其中我最感興趣的是與「主觀性與自我表現的想法」相對的「嘉年華式的世界感覺」,以及「俳諧性」、「anatomy剖析」、「沒有結構」 這四項概念。因為柄谷所運用的這四項概念,能精準的描述出我所喜歡的作品特質,而他們也是柄谷所談與近代文學制度相悖的作品特質,且與張大春在《小說稗類》中諸多篇章意旨若相符合,不知張大春是受到柄谷行人的影響,還是英雄所見略同?不過先讓我們聚焦在這四個概念上。

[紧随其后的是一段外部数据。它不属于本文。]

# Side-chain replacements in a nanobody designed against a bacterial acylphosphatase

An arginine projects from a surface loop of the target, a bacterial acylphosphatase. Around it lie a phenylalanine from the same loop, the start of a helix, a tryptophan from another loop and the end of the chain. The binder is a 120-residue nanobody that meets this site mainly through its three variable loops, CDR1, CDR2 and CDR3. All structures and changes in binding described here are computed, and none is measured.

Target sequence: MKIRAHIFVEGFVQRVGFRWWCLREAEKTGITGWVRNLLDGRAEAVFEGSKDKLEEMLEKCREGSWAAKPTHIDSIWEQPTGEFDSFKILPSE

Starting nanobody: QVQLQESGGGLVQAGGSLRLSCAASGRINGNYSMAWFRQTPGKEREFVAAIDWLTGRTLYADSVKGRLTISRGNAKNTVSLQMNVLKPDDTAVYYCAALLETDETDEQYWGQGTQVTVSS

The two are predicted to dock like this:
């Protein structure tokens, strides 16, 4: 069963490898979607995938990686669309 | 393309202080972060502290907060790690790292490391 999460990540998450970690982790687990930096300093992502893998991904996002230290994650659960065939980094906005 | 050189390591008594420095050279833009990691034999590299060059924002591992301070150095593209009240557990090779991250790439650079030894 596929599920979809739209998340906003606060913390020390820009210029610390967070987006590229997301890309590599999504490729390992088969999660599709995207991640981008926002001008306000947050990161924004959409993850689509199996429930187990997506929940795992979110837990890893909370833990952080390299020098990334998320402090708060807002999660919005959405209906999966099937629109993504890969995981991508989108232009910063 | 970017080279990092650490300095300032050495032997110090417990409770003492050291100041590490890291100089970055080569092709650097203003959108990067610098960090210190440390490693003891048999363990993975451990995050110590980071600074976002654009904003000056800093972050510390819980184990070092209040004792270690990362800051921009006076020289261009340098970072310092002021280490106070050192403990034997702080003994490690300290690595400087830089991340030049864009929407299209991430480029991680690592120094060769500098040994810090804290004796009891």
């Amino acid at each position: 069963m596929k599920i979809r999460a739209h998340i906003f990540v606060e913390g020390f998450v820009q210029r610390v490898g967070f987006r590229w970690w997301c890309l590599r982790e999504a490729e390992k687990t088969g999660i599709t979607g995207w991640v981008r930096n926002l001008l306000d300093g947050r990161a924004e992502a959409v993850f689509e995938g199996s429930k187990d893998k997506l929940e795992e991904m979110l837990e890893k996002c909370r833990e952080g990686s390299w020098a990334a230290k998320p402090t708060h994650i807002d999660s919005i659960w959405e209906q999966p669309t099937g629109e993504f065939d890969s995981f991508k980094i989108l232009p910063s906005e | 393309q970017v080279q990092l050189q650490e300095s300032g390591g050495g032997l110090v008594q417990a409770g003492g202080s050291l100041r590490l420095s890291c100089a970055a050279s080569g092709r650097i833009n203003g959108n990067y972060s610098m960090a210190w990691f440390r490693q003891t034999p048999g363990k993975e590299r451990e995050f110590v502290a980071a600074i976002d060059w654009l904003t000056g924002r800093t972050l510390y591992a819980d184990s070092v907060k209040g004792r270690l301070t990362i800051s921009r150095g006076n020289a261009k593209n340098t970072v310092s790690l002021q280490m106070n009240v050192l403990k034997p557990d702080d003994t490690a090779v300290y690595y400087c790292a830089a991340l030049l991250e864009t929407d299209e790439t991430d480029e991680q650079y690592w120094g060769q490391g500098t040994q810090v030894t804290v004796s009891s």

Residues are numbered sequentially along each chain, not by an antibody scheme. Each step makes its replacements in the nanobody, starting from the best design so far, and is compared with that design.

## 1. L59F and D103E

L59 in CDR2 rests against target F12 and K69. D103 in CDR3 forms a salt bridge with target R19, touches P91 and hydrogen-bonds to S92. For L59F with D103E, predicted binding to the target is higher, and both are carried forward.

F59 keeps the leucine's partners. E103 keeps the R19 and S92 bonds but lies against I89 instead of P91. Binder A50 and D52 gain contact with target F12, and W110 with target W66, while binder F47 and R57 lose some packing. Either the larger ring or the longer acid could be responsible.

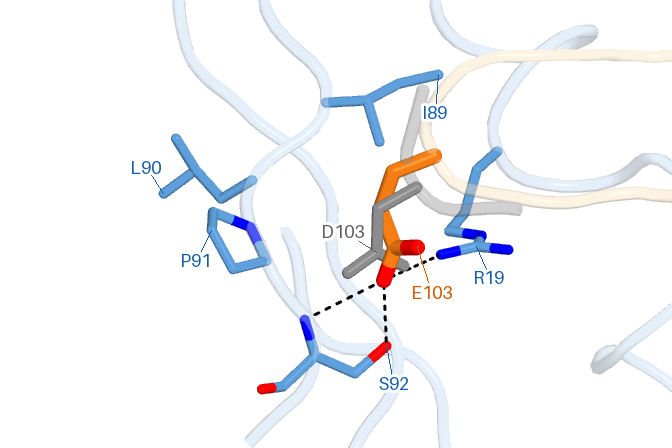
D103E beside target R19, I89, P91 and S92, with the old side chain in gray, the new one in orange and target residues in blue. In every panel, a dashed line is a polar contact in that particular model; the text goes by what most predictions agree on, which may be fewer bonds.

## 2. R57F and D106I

前面說過柄谷的寫作動機是因為「感覺到日本近代文學的終結」,認為或許會有其他新型態的文學出現。我不知道1980年代之後的文學作品是否回應了他的期許,但1980年代之後,就我所知,陸、日、台之間確實湧現越來越多與近代文學不同的作品,像是大陸阿越《新宋》、衣冠正倫《漢祚高門》、馬伯庸《長安十二時辰》、日本村上春樹《挪威的森林》、森見登美彥《春宵苦短,前進吧少女》、萬城目學《鹿男》、川原礫《刀劍神域》、台灣張大春《大唐李白》、藤原進三《少年凡一》等等作品,與當初夏目漱石的《我是貓》一樣廣受讀者喜愛。它們的共通點是都具有「anatomy剖析」的特徵,作品中有有如百科全書般的知識羅列,或是北宋的典章制度、民情風俗,或是關於京都大學日與明治文學,或是日本神話風俗,或是魏晉六朝至唐代的歷史、文學、道教學術,或是1960、70年代的小說與音樂等等,張大春稱他們為「百科全書式的小說」暨讓讀者彷彿不受限制地窺探一個有別自身日常的另一世界,也讓作家將小說作為思想實驗的場域,突破固有的疆界,得以發現或創造知識的可能性。這種特性由其在《刀劍神域》、《長安十二時辰》、《新宋》這種帶有明確假設的小說中被清楚體現。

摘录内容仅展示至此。